Stored records
--------------------------------------------------
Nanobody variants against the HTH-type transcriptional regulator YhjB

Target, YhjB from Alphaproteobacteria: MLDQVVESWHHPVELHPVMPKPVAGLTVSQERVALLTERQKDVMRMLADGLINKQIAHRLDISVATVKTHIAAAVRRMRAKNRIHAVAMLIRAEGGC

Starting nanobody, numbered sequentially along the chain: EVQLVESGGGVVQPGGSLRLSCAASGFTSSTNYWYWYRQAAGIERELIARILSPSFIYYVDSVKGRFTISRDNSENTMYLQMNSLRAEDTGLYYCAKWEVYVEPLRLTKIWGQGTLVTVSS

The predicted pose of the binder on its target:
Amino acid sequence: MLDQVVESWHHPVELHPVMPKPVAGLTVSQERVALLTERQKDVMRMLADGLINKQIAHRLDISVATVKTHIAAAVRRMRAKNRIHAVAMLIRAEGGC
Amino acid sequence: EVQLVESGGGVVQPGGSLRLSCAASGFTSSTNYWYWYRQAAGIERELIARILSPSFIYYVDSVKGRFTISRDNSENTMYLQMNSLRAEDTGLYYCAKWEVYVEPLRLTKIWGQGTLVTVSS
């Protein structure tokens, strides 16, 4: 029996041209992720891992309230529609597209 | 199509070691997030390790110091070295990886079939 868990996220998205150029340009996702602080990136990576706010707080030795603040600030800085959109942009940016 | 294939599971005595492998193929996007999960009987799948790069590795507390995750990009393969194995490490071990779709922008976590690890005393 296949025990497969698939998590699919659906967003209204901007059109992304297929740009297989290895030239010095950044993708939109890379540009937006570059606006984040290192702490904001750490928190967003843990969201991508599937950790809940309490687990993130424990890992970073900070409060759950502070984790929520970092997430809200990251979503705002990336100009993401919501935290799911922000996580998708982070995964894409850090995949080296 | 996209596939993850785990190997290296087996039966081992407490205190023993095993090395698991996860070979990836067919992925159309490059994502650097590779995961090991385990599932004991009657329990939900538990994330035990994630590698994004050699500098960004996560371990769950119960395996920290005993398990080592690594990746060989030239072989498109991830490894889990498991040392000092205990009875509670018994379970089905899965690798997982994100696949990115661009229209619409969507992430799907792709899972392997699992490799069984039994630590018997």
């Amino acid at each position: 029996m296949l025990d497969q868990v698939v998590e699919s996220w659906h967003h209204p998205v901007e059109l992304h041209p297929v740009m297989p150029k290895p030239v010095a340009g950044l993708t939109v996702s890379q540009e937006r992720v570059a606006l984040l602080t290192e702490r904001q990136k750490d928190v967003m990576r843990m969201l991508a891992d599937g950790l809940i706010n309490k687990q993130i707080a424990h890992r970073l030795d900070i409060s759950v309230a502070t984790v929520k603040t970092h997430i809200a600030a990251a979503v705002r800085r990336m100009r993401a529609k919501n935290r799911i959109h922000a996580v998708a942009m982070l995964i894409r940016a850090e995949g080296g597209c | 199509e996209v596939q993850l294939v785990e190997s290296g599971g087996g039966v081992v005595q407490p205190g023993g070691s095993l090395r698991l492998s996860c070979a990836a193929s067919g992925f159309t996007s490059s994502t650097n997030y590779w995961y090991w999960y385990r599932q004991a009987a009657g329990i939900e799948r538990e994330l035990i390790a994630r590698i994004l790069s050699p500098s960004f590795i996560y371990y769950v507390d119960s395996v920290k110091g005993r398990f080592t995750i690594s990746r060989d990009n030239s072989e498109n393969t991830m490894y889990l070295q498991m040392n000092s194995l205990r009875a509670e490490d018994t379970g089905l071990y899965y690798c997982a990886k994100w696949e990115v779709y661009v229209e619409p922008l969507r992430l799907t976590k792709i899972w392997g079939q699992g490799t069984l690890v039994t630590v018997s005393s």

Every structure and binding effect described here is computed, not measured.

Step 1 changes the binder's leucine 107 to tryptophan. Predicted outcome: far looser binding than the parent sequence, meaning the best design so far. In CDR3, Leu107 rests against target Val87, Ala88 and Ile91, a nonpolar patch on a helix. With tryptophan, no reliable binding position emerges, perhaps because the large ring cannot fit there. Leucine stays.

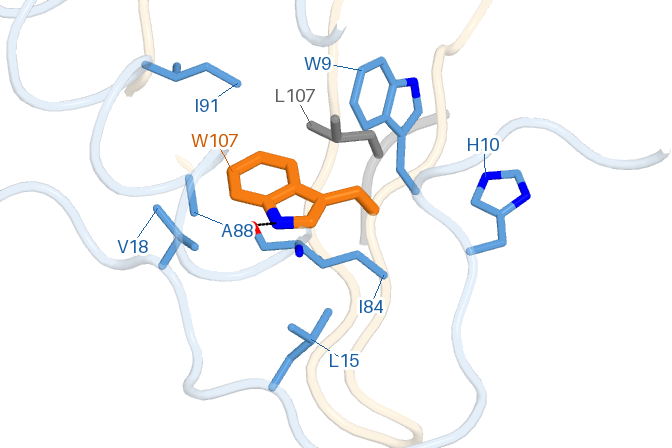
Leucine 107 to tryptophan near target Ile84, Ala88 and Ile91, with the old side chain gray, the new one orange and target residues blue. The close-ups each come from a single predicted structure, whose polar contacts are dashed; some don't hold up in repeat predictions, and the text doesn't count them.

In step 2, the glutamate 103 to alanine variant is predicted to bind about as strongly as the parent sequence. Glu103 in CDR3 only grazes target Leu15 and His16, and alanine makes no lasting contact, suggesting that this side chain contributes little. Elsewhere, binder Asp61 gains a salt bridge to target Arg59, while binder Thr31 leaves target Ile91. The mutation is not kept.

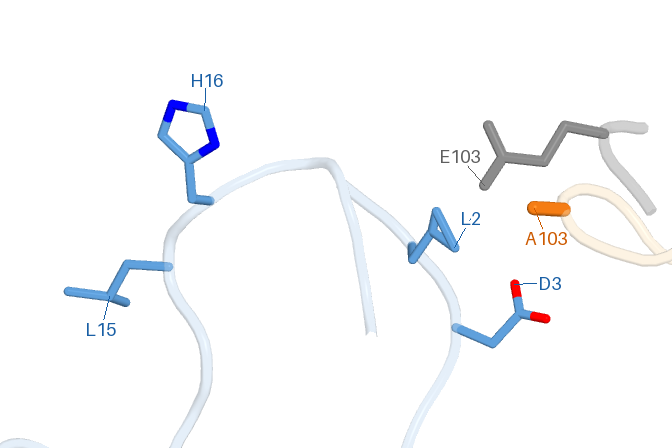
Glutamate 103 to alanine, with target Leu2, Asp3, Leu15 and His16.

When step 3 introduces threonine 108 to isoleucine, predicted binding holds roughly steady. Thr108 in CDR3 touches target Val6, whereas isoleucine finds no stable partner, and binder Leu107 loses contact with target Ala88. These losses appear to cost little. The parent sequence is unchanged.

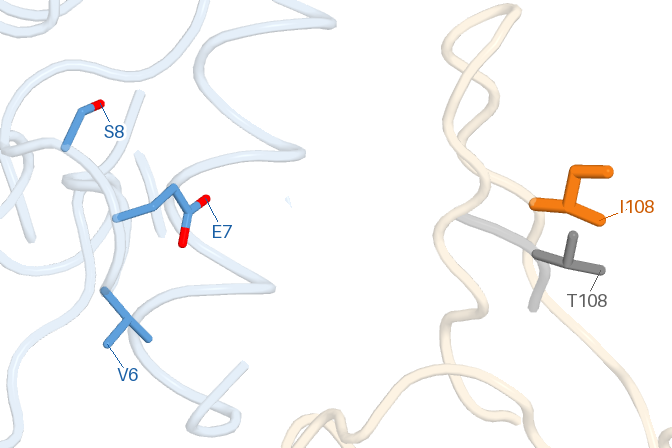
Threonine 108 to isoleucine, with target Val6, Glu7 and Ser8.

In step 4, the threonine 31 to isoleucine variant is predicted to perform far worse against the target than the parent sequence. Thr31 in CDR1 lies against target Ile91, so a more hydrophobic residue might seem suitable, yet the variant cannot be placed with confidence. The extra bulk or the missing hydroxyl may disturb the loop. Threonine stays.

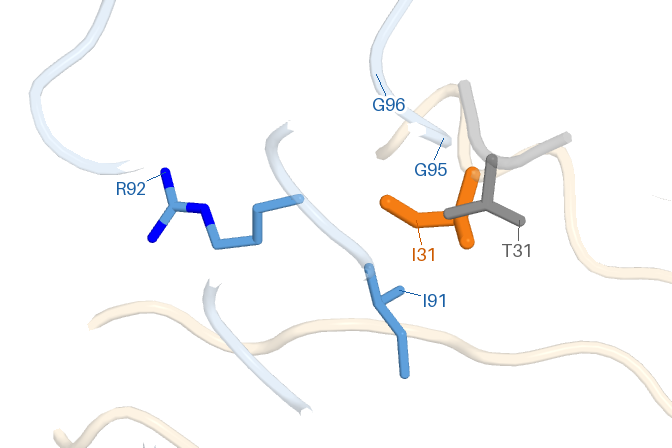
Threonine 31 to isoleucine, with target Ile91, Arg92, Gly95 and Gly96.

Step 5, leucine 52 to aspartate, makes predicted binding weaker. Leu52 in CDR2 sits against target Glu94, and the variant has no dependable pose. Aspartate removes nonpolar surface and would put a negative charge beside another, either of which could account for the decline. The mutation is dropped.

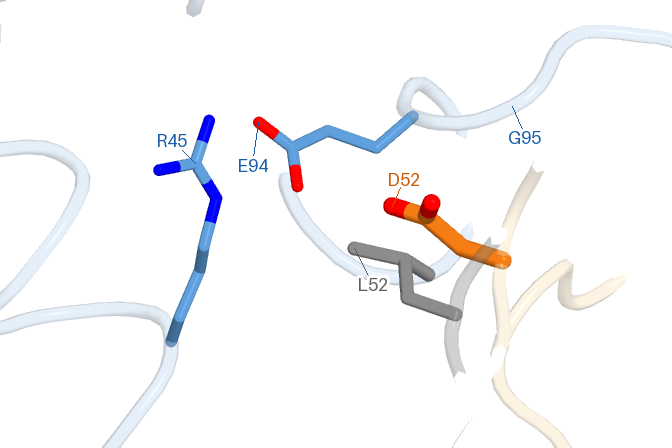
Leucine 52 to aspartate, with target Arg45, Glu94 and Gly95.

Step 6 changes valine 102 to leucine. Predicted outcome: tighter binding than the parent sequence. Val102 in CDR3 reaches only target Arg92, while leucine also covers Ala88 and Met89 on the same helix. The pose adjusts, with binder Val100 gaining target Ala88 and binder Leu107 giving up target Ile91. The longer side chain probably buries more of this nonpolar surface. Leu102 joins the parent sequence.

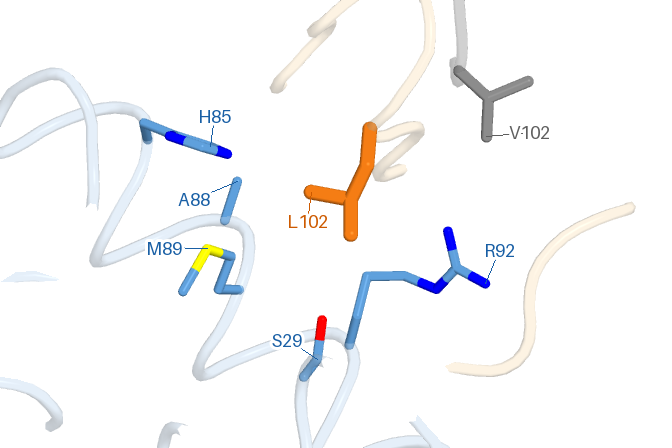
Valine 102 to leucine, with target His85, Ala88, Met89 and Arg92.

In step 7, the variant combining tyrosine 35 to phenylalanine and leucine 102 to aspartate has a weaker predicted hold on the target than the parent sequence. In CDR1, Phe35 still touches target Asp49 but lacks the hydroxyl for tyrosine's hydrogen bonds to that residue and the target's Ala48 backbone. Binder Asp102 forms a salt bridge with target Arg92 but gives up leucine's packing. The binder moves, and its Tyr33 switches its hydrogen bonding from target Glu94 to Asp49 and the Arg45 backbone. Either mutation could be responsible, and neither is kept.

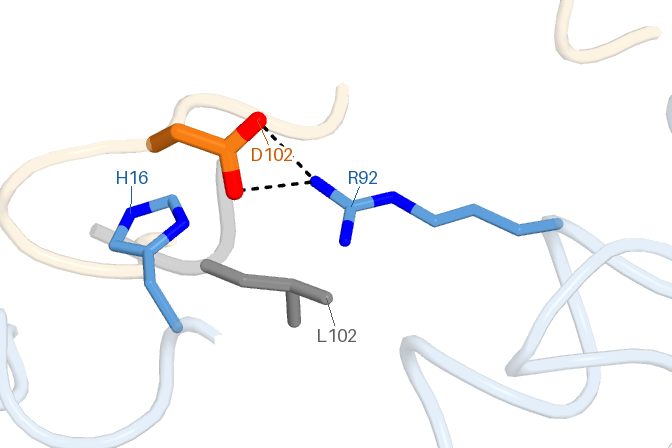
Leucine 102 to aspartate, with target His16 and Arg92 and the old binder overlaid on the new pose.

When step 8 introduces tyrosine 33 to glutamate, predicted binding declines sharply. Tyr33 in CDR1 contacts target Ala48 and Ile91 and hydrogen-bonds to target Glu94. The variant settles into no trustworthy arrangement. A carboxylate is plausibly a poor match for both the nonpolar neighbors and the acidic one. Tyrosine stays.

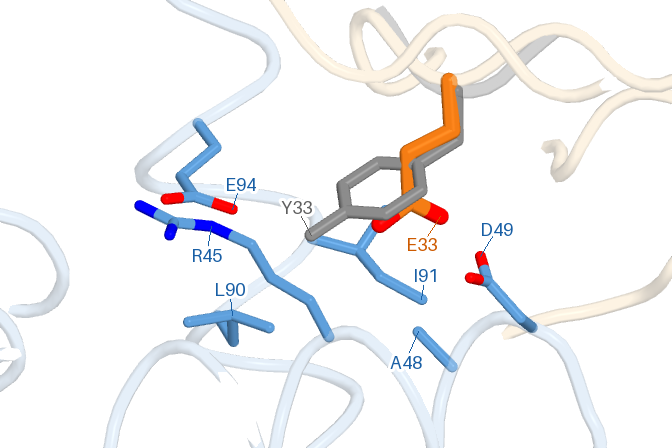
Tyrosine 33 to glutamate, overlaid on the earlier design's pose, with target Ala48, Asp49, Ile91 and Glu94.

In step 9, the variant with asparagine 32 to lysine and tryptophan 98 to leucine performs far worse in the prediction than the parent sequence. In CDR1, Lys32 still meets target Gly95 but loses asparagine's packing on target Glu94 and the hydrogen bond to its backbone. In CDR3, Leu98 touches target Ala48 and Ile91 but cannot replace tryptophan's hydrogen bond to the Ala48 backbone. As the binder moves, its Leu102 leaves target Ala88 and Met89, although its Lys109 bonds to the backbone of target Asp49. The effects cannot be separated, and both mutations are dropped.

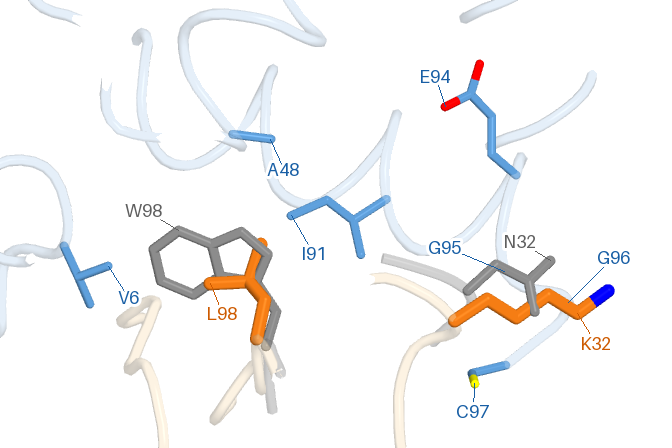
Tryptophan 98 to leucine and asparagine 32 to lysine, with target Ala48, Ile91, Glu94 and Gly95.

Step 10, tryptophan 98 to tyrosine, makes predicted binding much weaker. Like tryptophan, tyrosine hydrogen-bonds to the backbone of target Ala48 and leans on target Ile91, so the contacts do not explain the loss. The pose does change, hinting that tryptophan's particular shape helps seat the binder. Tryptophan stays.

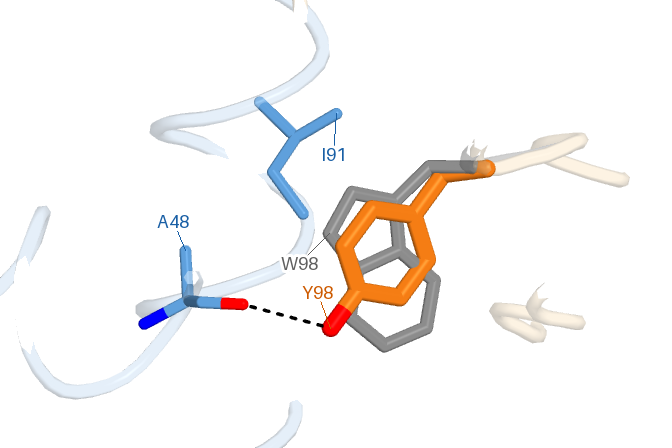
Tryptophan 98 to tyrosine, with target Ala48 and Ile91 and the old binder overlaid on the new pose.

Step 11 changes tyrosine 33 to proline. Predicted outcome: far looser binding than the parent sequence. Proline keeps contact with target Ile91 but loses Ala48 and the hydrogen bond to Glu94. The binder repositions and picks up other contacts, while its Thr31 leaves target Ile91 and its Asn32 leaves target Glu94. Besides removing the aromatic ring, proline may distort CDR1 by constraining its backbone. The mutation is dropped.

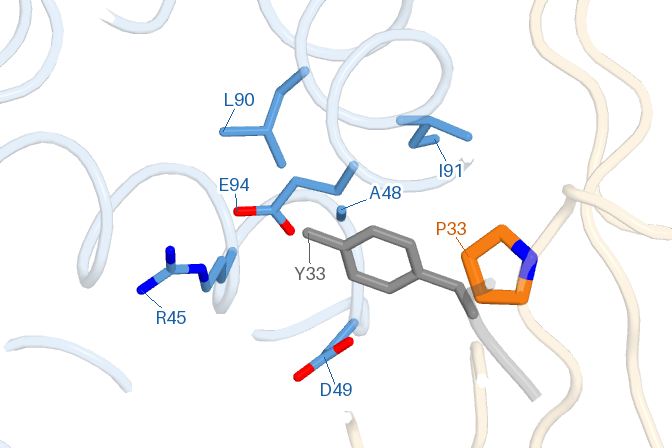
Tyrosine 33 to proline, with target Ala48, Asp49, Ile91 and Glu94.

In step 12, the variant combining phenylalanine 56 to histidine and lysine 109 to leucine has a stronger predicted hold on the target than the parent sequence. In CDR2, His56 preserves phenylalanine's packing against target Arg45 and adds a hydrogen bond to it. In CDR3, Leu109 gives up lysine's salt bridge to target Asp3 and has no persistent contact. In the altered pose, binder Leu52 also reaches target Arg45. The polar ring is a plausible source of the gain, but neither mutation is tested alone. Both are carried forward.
--------------------------------------------------
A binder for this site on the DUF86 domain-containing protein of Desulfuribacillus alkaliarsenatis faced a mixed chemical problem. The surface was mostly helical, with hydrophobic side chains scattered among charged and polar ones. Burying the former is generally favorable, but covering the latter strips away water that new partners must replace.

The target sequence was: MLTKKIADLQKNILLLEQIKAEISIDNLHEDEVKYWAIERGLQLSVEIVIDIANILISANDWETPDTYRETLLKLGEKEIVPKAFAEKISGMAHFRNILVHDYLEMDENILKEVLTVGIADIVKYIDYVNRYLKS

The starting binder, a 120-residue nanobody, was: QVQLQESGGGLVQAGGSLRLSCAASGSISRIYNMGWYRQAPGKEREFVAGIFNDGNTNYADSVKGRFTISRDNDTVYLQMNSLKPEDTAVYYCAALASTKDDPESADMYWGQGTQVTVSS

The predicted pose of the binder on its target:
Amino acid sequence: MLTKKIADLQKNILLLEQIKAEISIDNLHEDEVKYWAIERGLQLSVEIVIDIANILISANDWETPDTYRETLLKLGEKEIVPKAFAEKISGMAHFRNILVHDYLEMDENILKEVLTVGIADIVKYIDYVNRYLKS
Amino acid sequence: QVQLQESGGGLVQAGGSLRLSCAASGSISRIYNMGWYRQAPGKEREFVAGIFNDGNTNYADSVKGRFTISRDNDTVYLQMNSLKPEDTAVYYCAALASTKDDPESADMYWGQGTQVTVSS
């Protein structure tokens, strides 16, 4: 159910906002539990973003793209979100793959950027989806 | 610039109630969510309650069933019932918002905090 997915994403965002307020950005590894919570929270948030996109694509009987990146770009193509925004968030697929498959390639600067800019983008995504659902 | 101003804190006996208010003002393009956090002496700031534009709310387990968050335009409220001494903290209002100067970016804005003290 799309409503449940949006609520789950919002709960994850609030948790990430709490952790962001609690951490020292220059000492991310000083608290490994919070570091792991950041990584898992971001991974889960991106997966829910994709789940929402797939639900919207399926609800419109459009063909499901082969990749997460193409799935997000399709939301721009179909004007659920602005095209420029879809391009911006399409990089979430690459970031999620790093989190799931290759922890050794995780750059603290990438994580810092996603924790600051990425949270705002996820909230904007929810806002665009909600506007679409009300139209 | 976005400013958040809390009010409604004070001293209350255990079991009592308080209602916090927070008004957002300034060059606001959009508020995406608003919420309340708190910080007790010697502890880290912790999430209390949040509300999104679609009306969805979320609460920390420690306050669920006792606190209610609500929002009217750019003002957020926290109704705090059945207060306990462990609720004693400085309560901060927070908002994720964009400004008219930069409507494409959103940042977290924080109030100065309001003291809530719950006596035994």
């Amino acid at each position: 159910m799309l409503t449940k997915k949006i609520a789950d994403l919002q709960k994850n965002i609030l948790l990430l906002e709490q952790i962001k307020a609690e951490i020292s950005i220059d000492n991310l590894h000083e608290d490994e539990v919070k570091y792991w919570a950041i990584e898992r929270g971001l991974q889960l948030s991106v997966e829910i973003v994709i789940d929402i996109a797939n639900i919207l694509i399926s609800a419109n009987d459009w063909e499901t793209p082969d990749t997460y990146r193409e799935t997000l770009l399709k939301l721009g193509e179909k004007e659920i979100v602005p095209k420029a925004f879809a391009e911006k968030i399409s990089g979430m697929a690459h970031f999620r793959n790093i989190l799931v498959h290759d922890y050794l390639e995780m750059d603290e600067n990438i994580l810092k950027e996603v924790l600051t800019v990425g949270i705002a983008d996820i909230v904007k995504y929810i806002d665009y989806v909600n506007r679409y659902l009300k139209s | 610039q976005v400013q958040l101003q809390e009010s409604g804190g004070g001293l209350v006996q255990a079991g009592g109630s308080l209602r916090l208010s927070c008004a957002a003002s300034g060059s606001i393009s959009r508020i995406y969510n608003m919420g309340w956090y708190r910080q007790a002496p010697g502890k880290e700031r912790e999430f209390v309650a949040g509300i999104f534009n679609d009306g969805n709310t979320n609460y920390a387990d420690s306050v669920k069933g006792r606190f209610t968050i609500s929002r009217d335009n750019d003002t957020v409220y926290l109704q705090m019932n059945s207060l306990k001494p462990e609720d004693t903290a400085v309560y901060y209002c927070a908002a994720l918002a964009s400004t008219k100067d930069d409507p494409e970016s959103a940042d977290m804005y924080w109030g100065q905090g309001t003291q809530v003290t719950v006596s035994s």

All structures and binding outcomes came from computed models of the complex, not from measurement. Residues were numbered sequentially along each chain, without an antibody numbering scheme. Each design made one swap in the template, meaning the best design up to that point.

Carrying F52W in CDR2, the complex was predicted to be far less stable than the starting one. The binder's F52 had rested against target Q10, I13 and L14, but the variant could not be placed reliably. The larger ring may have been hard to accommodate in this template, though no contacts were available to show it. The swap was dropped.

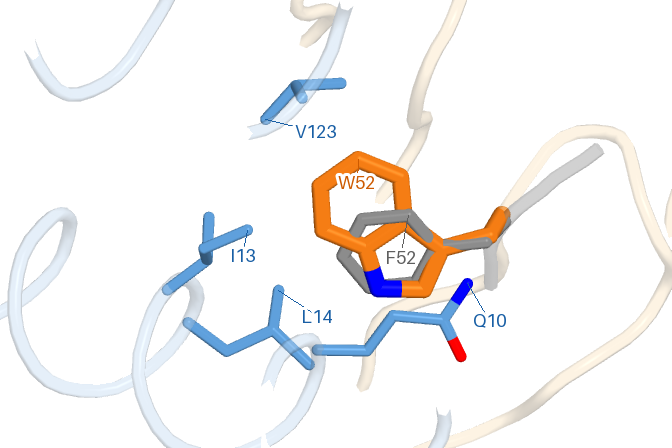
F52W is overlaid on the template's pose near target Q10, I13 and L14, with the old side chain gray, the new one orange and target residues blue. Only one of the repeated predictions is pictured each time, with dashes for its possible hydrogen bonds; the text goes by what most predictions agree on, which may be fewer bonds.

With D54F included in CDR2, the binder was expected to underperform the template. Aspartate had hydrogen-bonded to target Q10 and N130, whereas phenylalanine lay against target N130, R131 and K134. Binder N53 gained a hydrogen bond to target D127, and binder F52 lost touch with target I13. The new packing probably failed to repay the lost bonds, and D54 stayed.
--------------------------------------------------
▶ **Assigned task**
Copy word for word the lines of the records above from the one with "Valine 102 to leucine, with" up to and including the one with "Leucine 102 to aspartate, with". Skip the pictures.

▶ **Answer space**
Valine 102 to leucine, with target His85, Ala88, Met89 and Arg92.

In step 7, the variant combining tyrosine 35 to phenylalanine and leucine 102 to aspartate has a weaker predicted hold on the target than the parent sequence. In CDR1, Phe35 still touches target Asp49 but lacks the hydroxyl for tyrosine's hydrogen bonds to that residue and the target's Ala48 backbone. Binder Asp102 forms a salt bridge with target Arg92 but gives up leucine's packing. The binder moves, and its Tyr33 switches its hydrogen bonding from target Glu94 to Asp49 and the Arg45 backbone. Either mutation could be responsible, and neither is kept.

Leucine 102 to aspartate, with target His16 and Arg92 and the old binder overlaid on the new pose.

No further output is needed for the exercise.